__WORK REQUEST__.
Filter the lines below, keeping each one that holds "sequence".

[[ DATA LISTING open ]]

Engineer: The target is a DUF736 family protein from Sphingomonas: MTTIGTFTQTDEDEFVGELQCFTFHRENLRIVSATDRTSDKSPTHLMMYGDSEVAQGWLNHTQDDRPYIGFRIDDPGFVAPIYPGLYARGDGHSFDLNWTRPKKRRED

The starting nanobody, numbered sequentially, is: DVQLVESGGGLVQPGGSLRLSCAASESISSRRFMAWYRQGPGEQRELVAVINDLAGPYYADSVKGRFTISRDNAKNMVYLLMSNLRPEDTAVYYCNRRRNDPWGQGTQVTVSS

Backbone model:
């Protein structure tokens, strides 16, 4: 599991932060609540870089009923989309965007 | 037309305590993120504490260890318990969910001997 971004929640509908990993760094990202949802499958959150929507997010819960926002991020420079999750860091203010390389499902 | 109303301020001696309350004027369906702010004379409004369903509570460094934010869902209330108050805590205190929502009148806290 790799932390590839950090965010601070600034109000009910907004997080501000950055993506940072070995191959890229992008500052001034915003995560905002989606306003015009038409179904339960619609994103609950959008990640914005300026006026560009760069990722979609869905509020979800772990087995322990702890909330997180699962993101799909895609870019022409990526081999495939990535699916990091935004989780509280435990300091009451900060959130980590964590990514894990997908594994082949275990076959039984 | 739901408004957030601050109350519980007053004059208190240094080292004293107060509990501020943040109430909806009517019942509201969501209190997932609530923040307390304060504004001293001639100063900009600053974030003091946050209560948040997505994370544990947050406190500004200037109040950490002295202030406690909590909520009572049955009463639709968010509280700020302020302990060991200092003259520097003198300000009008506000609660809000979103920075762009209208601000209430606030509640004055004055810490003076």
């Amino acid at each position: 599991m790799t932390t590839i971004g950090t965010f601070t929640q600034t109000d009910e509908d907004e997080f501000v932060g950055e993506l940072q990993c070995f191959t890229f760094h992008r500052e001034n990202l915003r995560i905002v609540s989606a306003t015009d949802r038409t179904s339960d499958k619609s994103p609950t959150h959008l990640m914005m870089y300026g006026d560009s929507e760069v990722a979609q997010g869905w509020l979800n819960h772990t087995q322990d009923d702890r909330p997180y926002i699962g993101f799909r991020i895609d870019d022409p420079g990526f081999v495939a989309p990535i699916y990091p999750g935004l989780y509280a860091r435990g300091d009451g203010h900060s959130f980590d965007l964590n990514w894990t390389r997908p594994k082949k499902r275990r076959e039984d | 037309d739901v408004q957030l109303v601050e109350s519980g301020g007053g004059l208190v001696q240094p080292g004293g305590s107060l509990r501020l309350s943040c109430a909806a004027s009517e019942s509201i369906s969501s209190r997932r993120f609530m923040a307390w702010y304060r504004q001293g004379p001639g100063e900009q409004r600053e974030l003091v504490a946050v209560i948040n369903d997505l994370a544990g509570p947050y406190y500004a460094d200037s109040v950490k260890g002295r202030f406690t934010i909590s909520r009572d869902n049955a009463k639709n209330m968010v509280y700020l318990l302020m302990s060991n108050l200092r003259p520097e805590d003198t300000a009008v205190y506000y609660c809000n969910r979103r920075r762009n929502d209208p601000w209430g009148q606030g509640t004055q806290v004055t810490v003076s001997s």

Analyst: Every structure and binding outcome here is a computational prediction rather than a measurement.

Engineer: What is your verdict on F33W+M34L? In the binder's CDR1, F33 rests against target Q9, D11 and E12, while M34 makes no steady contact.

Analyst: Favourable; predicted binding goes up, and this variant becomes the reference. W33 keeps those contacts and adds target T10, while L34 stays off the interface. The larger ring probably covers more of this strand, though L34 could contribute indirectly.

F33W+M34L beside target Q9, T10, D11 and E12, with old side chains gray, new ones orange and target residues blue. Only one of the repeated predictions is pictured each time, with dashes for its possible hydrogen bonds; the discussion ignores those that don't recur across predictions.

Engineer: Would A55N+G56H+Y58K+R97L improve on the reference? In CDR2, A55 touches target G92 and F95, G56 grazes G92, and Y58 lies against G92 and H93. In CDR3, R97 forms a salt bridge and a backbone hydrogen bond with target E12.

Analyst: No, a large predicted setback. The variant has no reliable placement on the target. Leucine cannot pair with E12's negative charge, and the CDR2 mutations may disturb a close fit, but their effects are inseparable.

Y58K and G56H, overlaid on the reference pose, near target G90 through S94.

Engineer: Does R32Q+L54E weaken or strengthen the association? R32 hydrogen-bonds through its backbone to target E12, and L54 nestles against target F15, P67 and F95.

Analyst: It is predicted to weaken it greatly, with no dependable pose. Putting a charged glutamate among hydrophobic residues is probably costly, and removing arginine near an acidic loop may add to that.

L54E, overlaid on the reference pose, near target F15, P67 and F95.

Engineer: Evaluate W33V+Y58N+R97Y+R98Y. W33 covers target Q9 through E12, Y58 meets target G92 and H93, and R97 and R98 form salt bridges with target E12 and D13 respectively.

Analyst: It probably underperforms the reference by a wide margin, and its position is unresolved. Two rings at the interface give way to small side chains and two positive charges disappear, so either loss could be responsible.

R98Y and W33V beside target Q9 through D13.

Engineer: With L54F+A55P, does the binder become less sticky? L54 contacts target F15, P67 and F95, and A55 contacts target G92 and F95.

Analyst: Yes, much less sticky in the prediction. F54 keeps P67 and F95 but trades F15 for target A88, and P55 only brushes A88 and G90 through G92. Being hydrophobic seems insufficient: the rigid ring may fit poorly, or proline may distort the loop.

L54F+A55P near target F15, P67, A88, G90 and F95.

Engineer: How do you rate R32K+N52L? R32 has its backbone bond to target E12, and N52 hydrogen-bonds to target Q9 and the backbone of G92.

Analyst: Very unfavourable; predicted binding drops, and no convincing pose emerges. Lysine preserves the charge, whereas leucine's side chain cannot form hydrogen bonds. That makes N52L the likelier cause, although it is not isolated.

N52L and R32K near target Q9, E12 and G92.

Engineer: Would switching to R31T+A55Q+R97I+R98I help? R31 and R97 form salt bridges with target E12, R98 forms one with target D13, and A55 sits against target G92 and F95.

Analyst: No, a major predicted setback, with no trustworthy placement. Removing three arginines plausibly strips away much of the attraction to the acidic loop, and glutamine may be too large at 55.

[[ DATA LISTING closed ]]
[[ DATA LISTING open ]]

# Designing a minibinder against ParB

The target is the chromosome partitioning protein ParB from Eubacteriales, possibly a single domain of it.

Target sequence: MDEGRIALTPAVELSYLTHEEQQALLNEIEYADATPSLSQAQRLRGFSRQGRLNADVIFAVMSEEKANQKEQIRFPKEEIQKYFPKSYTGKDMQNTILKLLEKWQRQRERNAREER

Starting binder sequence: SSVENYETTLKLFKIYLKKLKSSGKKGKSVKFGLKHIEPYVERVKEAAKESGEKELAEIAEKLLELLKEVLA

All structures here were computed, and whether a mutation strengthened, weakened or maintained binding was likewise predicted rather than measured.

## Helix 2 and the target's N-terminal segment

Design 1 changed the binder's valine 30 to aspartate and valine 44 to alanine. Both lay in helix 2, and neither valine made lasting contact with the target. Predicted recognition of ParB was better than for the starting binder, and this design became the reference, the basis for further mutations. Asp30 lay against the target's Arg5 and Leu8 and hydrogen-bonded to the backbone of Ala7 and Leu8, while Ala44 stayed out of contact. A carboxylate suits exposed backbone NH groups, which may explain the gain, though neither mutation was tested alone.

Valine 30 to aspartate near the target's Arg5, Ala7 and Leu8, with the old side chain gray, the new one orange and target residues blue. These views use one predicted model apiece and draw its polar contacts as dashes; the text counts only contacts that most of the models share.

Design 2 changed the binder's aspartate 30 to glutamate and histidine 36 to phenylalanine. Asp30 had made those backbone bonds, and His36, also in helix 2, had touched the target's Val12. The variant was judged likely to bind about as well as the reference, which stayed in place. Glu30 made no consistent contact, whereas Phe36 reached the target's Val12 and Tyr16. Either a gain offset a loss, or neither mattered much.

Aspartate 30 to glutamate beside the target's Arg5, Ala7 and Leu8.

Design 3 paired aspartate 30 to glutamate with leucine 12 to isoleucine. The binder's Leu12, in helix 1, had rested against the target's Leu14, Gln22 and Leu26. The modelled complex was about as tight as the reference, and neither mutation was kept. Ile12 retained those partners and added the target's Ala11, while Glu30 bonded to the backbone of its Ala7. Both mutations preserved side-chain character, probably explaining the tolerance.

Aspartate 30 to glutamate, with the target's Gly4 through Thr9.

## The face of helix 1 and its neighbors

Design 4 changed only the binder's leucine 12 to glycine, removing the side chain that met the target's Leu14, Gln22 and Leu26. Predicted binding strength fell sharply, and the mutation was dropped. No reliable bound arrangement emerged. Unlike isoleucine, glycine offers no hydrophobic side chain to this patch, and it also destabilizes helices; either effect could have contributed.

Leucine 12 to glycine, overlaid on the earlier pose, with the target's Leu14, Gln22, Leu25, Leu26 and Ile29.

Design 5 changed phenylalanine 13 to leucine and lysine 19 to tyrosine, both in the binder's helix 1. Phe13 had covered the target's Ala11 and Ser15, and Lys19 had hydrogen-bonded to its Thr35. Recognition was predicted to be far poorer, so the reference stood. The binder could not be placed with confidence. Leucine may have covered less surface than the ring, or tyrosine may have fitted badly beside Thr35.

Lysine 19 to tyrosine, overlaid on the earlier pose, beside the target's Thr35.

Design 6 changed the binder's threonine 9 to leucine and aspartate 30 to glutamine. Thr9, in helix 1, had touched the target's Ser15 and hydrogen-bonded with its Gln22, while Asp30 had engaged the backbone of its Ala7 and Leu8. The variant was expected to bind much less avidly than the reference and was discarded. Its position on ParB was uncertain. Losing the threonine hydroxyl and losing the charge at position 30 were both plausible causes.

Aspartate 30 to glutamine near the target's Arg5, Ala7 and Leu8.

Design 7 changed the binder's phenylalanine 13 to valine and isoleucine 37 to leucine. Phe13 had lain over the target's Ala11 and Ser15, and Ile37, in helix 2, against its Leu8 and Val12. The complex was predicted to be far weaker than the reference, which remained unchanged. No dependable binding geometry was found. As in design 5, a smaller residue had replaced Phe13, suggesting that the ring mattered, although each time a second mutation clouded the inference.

[[ DATA LISTING closed ]]

__TASK ANSWER__.
Target sequence: MDEGRIALTPAVELSYLTHEEQQALLNEIEYADATPSLSQAQRLRGFSRQGRLNADVIFAVMSEEKANQKEQIRFPKEEIQKYFPKSYTGKDMQNTILKLLEKWQRQRERNAREER
Starting binder sequence: SSVENYETTLKLFKIYLKKLKSSGKKGKSVKFGLKHIEPYVERVKEAAKESGEKELAEIAEKLLELLKEVLA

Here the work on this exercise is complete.